The processor 120 includes one or more processing devices, such as one or more microprocessors, microcontrollers, digital signal processors (DSPs), application specific integrated circuits (ASICs), or field programmable gate arrays (FPGAs). In some embodiments, the processor 120 includes one or more of a central processing unit (CPU), an application processor (AP), a communication processor (CP), or a graphics processor unit (GPU). The processor 120 is able to perform control on at least one of the other components of the electronic device 101 and/or perform an operation or data processing relating to communication or other functions. As described below, the processor 120 may perform various functions related to restoring degraded images to high-quality images using a machine learning model. As also described below, the processor 120 may perform various functions related to generating degraded images for use in training a neural network or other machine learning model. For instance, the processor 120 may process high-quality images from a training set to create the degraded images by simulating aliasing artifacts using the high-quality images.
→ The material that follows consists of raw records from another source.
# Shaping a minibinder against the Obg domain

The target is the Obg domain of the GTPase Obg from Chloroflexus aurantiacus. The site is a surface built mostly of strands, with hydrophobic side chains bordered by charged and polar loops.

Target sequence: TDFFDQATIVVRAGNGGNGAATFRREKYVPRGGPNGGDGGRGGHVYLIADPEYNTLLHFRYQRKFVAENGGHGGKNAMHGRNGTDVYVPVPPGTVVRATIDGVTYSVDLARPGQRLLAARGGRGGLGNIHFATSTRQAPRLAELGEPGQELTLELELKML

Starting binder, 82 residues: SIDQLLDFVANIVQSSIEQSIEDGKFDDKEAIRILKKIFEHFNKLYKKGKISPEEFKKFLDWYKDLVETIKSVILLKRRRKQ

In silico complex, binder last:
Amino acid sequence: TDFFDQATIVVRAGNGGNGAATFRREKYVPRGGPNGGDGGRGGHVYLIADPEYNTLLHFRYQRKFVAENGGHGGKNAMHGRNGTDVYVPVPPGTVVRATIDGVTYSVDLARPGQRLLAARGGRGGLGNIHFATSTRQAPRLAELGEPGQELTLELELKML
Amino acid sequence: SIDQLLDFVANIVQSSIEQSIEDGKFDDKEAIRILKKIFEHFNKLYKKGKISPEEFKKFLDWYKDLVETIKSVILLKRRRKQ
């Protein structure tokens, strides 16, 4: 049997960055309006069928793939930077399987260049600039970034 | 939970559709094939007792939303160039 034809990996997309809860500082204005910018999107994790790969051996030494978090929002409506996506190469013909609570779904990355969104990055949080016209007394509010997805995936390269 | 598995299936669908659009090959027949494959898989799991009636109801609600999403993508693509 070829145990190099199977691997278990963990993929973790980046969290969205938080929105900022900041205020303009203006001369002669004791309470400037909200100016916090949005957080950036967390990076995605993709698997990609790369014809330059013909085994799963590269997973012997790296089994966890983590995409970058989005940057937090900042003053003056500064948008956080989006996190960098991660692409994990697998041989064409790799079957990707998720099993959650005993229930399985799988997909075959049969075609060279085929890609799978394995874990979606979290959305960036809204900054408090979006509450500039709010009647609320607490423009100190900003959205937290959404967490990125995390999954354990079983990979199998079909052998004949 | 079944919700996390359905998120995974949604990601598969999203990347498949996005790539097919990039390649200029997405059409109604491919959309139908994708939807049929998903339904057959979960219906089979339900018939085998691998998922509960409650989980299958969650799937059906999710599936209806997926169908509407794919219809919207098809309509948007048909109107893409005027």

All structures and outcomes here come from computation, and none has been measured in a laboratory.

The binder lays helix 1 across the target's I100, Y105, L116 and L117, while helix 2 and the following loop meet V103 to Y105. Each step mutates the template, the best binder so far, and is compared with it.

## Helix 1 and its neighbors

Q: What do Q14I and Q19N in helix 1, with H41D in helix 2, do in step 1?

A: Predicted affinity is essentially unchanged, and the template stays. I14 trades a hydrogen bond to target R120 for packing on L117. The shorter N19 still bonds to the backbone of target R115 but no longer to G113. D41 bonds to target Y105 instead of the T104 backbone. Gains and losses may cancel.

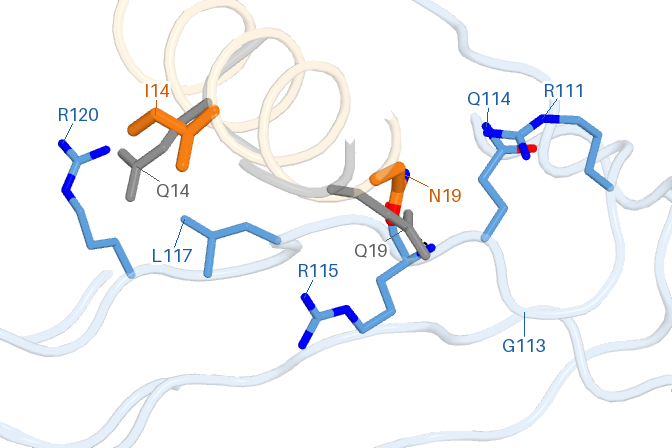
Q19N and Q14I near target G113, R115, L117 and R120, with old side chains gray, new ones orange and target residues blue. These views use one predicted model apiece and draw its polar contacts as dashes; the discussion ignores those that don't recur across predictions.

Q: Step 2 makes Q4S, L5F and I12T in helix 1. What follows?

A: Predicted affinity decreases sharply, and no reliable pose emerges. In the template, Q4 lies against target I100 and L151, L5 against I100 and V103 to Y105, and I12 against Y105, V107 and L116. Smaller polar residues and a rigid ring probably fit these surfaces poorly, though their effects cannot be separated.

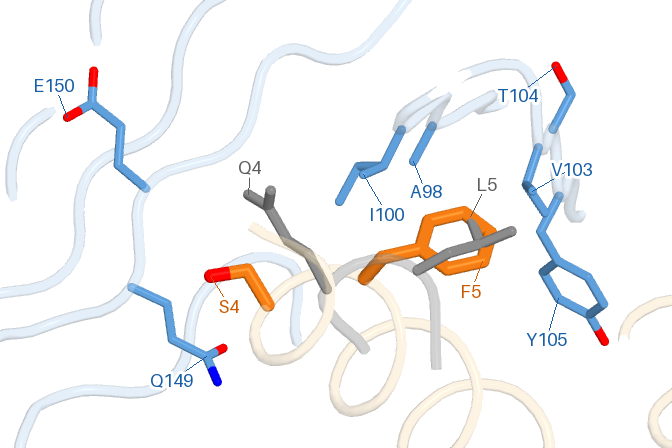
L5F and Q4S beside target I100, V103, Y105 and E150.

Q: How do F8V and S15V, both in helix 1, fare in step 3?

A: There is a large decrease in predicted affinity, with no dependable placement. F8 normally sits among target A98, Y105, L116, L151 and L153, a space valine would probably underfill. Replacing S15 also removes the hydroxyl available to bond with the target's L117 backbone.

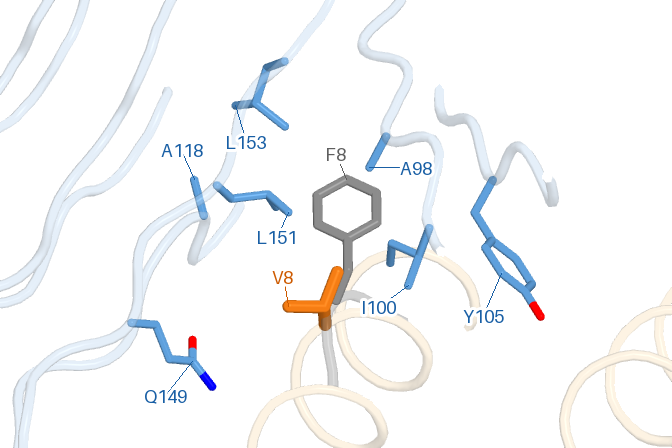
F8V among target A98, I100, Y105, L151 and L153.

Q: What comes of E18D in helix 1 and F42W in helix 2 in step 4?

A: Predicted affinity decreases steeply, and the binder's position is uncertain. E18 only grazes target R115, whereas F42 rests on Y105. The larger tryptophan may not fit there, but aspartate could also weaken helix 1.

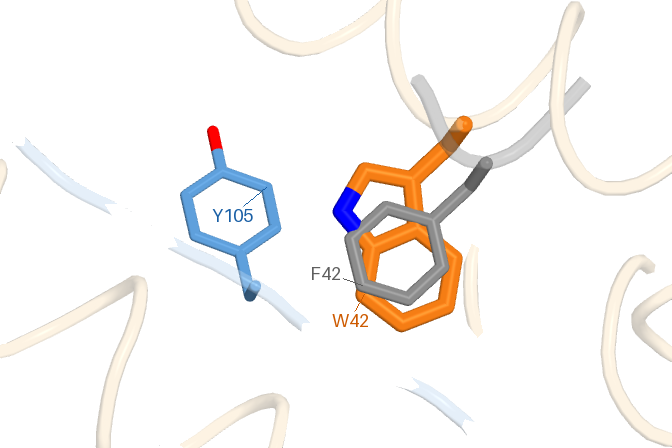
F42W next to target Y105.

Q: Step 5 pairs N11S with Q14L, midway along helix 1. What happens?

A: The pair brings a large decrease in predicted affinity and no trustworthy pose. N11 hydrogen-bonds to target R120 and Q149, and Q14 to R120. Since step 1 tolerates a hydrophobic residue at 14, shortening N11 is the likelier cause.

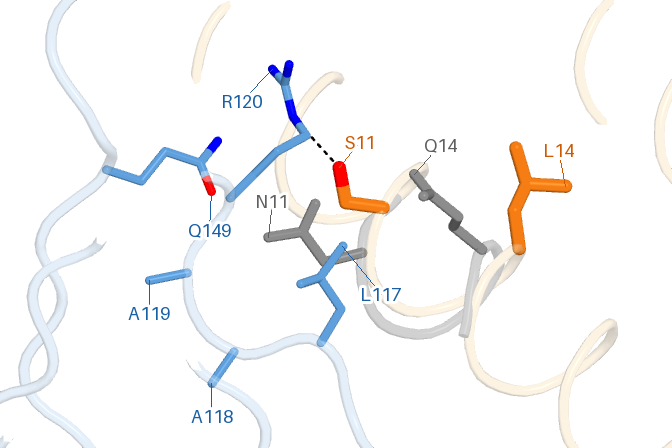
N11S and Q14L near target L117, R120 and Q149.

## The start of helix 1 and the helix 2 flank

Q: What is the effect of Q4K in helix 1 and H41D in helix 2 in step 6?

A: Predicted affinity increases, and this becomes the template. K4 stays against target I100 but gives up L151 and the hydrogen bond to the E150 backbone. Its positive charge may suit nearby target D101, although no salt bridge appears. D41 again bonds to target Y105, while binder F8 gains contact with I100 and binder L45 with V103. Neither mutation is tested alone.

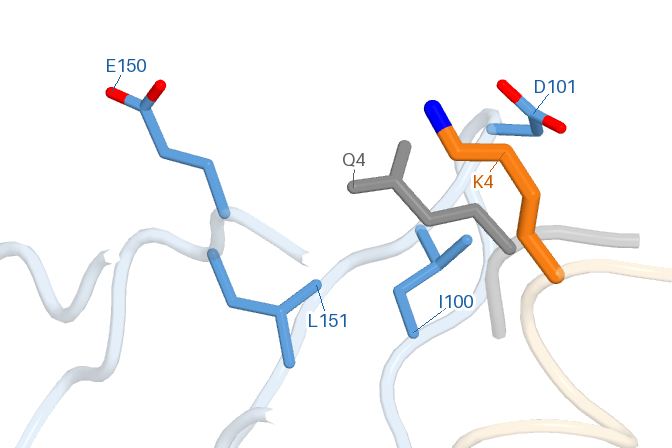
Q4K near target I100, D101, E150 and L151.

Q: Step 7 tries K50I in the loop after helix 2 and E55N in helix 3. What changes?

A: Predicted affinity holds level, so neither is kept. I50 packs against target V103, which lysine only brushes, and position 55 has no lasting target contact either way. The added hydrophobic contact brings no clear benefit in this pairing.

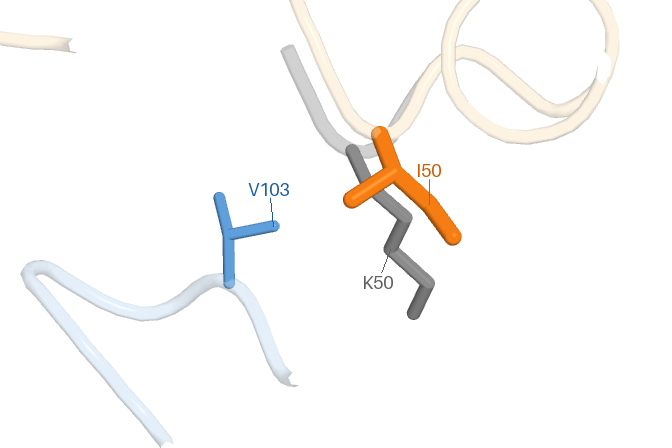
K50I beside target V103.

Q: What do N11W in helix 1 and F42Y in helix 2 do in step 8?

The memory 130 can include a volatile and/or non-volatile memory. For example, the memory 130 can store commands or data related to at least one other component of the electronic device 101. According to embodiments of this disclosure, the memory 130 can store software and/or a program 140. The program 140 includes, for example, a kernel 141, middleware 143, an application programming interface (API) 145, and/or an application program (or “application”) 147. At least a portion of the kernel 141, middleware 143, or API 145 may be denoted an operating system (OS).

The kernel 141 can control or manage system resources (such as the bus 110, processor 120, or memory 130) used to perform operations or functions implemented in other programs (such as the middleware 143, API 145, or application 147). The kernel 141 provides an interface that allows the middleware 143, the API 145, or the application 147 to access the individual components of the electronic device 101 to control or manage the system resources. The application 147 may include one or more applications for restoring degraded images to high-quality images using a machine learning model. The application 147 may also include one or more applications for generating degraded images for use in training a neural network or other machine learning model. In some embodiments, the one or more applications 147 can perform such training of the neural network or other machine learning model. These functions can be performed by a single application or by multiple applications that each carries out one or more of these functions. The middleware 143 can function as a relay to allow the API 145 or the application 147 to communicate data with the kernel 141, for instance. A plurality of applications 147 can be provided. The middleware 143 is able to control work requests received from the applications 147, such as by allocating the priority of using the system resources of the electronic device 101 (like the bus 110, the processor 120, or the memory 130) to at least one of the plurality of applications 147. The API 145 is an interface allowing the application 147 to control functions provided from the kernel 141 or the middleware 143. For example, the API 145 includes at least one interface or function (such as a command) for filing control, window control, image processing, or text control.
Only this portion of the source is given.